Кругом все неподвижно и темно. В этот час небойкое передвижение по скудно населенной местности замирает вовсе, и кажется, будто ты один в целом мире.
Но странно: сквозь чащу и наползающий вечерний туман старуха видит, как к ней приближается человек великанского роста.
Край здесь бедный, люди простые, о грабежах никто не слыхивал. Так что у бабки и в мыслях нет дрожать за свой карман — фунт чая, да пинта джина, да шестнадцать шиллингов серебром.

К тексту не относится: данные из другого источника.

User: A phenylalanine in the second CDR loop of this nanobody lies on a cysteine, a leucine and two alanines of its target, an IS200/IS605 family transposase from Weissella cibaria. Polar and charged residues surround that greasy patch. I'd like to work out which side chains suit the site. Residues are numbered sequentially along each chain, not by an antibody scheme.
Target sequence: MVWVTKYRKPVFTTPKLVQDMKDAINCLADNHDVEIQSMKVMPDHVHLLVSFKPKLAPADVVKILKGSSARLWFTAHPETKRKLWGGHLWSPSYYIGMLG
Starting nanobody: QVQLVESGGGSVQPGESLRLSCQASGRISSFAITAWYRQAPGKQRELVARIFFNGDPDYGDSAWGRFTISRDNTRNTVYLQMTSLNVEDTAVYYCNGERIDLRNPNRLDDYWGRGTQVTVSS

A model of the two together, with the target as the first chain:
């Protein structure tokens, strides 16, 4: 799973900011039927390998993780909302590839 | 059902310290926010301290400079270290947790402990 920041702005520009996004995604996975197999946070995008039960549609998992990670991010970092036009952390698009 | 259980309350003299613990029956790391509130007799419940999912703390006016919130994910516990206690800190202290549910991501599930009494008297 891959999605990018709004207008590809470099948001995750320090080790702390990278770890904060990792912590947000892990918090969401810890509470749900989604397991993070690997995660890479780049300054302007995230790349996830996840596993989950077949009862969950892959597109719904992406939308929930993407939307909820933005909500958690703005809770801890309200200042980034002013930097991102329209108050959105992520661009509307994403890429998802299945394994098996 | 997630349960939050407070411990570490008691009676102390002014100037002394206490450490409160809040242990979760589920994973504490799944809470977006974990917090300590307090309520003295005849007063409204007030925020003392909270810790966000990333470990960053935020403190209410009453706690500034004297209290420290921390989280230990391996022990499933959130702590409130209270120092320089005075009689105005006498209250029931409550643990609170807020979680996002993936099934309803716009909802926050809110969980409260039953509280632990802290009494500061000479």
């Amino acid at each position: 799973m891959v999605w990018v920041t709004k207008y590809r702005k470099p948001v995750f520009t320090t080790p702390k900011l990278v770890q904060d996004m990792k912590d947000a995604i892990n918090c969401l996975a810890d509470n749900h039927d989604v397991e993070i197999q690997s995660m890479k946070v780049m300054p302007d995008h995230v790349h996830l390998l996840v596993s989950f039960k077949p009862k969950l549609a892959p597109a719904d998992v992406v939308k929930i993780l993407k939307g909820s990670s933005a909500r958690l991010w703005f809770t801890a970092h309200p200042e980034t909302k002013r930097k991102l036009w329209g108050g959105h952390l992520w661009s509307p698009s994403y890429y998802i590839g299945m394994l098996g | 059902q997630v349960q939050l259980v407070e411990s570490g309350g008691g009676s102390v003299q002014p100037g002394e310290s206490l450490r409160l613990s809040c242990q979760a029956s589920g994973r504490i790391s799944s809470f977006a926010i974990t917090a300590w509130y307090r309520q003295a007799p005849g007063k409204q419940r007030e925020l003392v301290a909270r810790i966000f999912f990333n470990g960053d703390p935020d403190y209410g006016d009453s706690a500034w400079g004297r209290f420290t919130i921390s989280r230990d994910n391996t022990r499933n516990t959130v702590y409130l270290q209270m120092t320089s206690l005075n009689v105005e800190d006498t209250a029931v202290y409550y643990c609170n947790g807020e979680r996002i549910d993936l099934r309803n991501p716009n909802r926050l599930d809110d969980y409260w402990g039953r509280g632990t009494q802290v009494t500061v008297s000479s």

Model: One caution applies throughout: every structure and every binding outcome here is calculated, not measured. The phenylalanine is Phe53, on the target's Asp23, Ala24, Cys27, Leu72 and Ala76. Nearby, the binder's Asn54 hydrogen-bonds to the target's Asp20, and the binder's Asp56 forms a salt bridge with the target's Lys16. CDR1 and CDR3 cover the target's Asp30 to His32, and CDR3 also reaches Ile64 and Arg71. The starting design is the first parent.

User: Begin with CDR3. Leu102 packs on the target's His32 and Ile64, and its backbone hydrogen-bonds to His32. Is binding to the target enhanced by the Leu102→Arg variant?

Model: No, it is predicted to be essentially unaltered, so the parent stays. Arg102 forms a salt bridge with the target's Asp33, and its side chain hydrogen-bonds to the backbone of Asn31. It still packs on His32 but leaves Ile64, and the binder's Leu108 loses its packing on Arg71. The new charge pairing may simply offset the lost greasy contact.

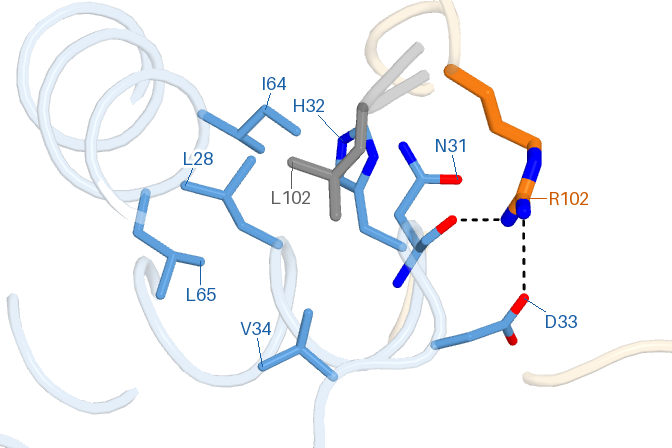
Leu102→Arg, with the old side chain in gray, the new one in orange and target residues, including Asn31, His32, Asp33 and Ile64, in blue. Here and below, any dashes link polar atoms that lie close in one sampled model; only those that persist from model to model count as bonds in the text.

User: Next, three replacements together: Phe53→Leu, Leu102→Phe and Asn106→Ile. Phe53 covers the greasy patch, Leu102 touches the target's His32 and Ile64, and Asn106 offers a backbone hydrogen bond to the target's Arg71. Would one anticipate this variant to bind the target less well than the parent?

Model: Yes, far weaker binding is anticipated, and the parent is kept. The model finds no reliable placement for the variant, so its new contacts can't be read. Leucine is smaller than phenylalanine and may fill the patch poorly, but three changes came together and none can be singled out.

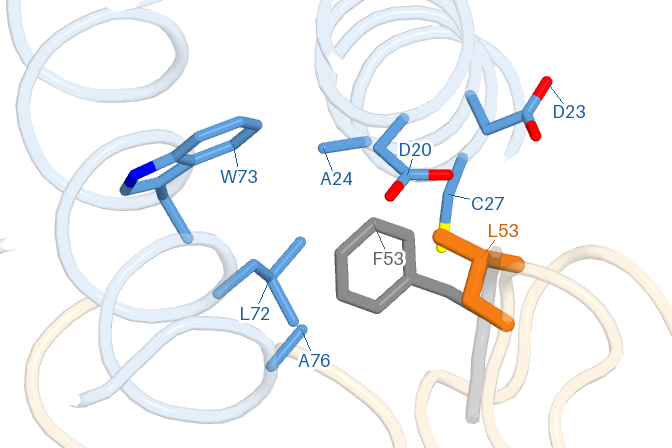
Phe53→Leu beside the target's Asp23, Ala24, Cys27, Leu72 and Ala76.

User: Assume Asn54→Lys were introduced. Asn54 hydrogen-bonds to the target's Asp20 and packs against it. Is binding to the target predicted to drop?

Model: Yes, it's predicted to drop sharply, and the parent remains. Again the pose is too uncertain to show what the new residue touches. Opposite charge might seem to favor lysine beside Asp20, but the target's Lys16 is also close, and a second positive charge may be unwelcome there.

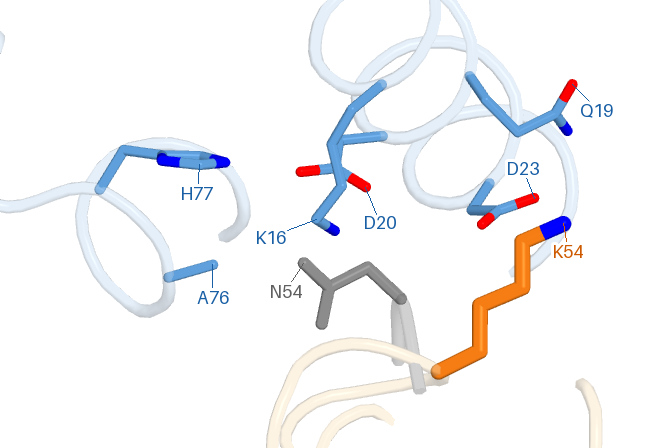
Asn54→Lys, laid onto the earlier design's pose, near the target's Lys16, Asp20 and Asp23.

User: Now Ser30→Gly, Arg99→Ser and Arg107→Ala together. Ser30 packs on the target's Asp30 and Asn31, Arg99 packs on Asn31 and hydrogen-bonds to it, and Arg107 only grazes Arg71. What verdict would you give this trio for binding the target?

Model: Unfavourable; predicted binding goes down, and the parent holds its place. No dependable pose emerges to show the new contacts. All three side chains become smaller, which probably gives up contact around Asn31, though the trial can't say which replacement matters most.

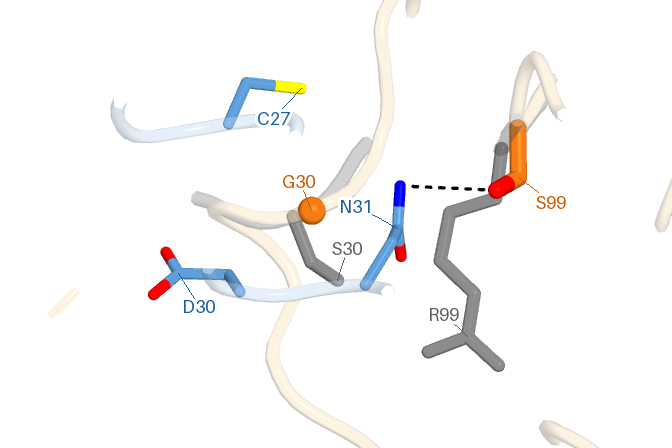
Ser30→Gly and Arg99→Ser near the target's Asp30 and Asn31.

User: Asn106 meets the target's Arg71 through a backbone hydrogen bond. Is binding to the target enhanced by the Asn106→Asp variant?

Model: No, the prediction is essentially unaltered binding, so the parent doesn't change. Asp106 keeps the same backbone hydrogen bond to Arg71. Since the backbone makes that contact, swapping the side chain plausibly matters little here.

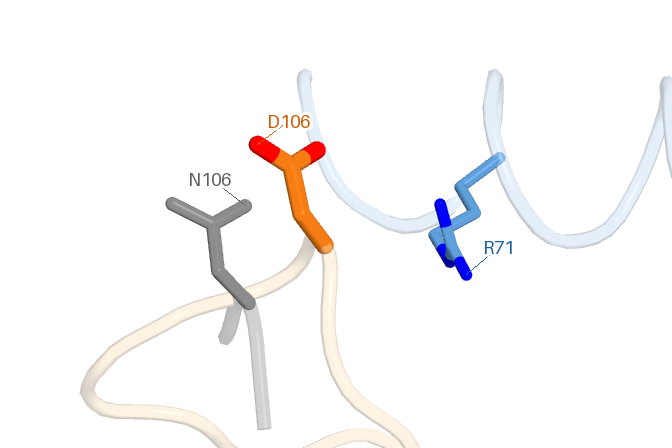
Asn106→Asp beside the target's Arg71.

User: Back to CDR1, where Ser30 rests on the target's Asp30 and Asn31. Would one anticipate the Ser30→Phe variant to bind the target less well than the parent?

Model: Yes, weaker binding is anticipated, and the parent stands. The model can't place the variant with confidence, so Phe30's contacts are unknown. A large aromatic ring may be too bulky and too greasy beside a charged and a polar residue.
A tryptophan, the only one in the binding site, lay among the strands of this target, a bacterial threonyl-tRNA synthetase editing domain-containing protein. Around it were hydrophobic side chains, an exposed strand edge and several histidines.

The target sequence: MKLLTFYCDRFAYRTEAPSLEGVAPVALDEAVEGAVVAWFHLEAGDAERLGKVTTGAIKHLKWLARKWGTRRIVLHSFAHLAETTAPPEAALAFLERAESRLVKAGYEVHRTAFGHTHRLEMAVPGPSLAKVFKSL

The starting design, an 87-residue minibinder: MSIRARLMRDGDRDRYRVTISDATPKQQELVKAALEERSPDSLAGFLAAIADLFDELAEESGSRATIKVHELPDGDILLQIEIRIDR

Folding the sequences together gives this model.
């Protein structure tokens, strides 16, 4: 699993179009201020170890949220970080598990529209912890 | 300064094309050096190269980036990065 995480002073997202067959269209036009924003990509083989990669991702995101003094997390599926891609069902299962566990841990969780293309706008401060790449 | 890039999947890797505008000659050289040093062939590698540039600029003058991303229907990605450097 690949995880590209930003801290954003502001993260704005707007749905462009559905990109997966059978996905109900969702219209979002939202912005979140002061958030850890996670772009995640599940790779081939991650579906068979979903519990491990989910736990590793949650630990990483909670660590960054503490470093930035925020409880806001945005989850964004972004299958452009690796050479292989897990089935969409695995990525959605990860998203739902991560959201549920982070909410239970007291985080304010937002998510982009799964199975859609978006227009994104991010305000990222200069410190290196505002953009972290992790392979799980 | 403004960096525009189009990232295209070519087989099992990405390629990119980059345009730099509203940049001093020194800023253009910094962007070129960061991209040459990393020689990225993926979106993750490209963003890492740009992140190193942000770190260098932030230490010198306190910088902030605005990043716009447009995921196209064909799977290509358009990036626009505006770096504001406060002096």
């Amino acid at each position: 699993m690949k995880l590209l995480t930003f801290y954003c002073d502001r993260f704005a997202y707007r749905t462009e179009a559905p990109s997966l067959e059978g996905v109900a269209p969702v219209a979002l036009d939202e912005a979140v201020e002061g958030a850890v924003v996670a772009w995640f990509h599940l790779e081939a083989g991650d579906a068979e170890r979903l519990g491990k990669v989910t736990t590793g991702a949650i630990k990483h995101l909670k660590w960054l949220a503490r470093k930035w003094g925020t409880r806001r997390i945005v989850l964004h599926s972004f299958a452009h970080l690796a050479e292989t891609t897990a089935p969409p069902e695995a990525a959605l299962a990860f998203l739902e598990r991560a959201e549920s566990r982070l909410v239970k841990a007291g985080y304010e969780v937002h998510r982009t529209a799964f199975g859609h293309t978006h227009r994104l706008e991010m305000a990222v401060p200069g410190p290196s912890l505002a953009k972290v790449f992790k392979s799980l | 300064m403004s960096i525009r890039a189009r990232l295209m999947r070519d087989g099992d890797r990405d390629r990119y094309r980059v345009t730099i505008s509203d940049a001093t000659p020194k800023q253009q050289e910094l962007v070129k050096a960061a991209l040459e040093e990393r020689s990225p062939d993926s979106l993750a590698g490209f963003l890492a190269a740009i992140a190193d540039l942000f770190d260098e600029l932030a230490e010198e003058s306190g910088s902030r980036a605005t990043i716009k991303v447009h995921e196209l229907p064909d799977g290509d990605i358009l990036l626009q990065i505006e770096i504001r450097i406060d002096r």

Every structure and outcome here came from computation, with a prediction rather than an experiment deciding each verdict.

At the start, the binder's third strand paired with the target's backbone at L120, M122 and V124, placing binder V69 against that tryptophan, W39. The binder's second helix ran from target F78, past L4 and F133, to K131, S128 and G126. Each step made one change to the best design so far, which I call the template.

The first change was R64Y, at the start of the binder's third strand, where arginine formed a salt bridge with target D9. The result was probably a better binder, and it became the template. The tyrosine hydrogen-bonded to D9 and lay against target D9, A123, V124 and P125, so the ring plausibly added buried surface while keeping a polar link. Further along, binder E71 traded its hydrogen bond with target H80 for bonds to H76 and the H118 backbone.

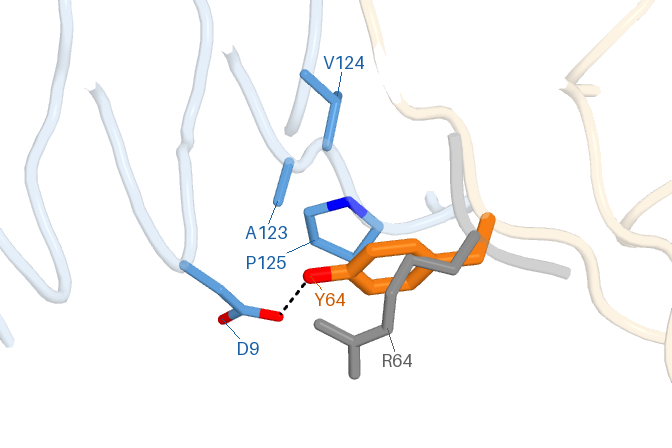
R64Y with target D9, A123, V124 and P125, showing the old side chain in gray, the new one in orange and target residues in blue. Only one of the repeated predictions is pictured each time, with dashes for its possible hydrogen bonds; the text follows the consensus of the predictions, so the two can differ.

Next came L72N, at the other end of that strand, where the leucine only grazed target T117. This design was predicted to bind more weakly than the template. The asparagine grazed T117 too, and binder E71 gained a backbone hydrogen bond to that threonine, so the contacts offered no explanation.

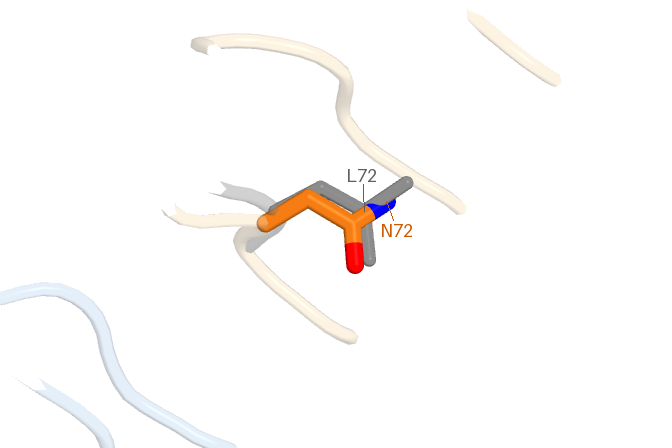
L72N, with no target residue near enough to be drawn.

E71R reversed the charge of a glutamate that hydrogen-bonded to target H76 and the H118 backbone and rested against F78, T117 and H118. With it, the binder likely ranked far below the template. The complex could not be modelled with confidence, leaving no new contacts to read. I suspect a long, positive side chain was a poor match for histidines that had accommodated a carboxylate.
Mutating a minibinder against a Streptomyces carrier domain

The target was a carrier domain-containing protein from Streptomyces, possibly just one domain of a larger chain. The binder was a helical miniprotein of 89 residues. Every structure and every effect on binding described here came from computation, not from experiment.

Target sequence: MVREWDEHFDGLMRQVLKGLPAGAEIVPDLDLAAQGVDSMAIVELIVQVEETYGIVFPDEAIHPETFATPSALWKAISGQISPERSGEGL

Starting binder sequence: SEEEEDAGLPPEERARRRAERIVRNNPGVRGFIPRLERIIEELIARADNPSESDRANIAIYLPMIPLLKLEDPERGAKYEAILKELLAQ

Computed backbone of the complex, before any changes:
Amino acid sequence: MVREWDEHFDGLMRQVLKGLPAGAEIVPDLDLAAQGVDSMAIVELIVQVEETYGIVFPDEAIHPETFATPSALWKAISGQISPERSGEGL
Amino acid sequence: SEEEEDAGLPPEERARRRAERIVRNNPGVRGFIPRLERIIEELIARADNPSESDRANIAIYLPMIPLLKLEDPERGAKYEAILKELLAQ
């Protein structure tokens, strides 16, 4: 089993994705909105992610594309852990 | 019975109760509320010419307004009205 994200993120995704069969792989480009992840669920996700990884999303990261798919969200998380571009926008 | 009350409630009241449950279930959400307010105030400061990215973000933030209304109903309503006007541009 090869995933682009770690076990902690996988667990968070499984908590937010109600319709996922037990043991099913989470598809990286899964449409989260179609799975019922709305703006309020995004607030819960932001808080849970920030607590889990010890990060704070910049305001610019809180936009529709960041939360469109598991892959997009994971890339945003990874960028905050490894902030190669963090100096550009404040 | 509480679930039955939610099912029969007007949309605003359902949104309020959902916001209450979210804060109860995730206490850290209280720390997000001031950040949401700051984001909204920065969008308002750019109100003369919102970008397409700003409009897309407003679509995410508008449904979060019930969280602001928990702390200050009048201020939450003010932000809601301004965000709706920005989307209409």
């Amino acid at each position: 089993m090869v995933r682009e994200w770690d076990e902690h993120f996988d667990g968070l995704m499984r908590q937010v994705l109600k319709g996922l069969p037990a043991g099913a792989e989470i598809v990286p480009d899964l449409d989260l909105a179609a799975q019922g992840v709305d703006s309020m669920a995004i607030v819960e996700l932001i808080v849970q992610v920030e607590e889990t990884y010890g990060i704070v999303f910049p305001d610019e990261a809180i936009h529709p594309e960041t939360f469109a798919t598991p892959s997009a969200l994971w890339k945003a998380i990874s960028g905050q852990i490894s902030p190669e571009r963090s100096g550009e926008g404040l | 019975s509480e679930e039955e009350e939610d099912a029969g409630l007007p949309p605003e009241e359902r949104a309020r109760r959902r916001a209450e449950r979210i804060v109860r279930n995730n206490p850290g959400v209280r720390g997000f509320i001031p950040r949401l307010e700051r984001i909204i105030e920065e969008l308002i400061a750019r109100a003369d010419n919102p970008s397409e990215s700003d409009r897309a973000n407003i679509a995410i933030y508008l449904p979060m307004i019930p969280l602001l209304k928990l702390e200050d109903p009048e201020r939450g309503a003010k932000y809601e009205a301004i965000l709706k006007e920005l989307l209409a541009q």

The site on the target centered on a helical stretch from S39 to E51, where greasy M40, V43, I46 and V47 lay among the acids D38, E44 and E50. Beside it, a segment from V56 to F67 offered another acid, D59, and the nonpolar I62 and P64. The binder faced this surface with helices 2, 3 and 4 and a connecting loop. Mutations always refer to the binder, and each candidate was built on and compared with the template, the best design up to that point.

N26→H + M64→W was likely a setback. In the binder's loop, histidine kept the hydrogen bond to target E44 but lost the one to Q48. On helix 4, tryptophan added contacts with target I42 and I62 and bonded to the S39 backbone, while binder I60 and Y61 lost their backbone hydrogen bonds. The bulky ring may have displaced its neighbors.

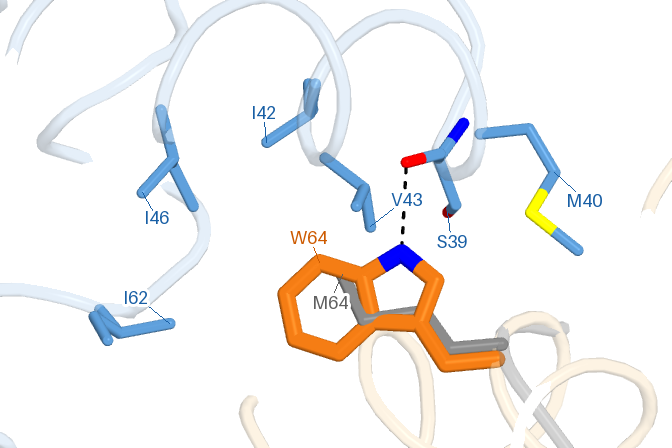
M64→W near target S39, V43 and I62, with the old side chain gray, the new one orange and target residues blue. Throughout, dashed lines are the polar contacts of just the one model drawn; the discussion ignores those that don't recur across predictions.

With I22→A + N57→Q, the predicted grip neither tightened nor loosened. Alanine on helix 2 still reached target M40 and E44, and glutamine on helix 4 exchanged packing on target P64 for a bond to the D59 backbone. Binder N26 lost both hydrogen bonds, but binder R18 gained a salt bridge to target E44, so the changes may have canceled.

Но в обличье незнакомца есть, однако, нечто такое, отчего другая струхнула бы.
Уж больно он худой, костлявый, вида мрачного и одет в черный кафтан, какой и нищий не подобрал бы, побрезговал.
Ступив на трону, худосочный великан кивнул ей, будто знакомой.
— Я тебя не знаю, — сказала она.
Он снова кивнул.
— Да я тебя сроду не видела! — рассердилась она.
— Добрый вам вечер, мамаша Карк, — говорит он тогда и протягивает ей свою табакерку.
Она отступила от него подальше, сама уже бледная, и говорит ему строго:
— Я с тобой разговоры разговаривать не стану, кто б ты ни был.
— Знакома ли вам Лора-Колокольчик?
— Это ее прозвище, звать-то девицу Лора Лью, — ответила старуха, глядя куда-то перед собой.
— Для некрещеной, мамаша, что одно имя, что другое.
— Ты почем знаешь? — буркнула она угрюмо: в тамошних краях существует поверье, будто фэйри[4] обладают властью над теми, кто не прошел обряд крещения.
Незнакомец поглядел на нее с недоброй улыбкой.
— Она пришлась по сердцу молодому лорду, — сказал он. — И этот лорд — я. Завтра вечером, в восемь, пусть девица придет в твой дом, а ты проткни свечу булавками крест-накрест,[5] сама знаешь как, — чтобы к десяти часам туда же явился ее милый, и пусть свершится судьба. На вот, возьми себе за труды.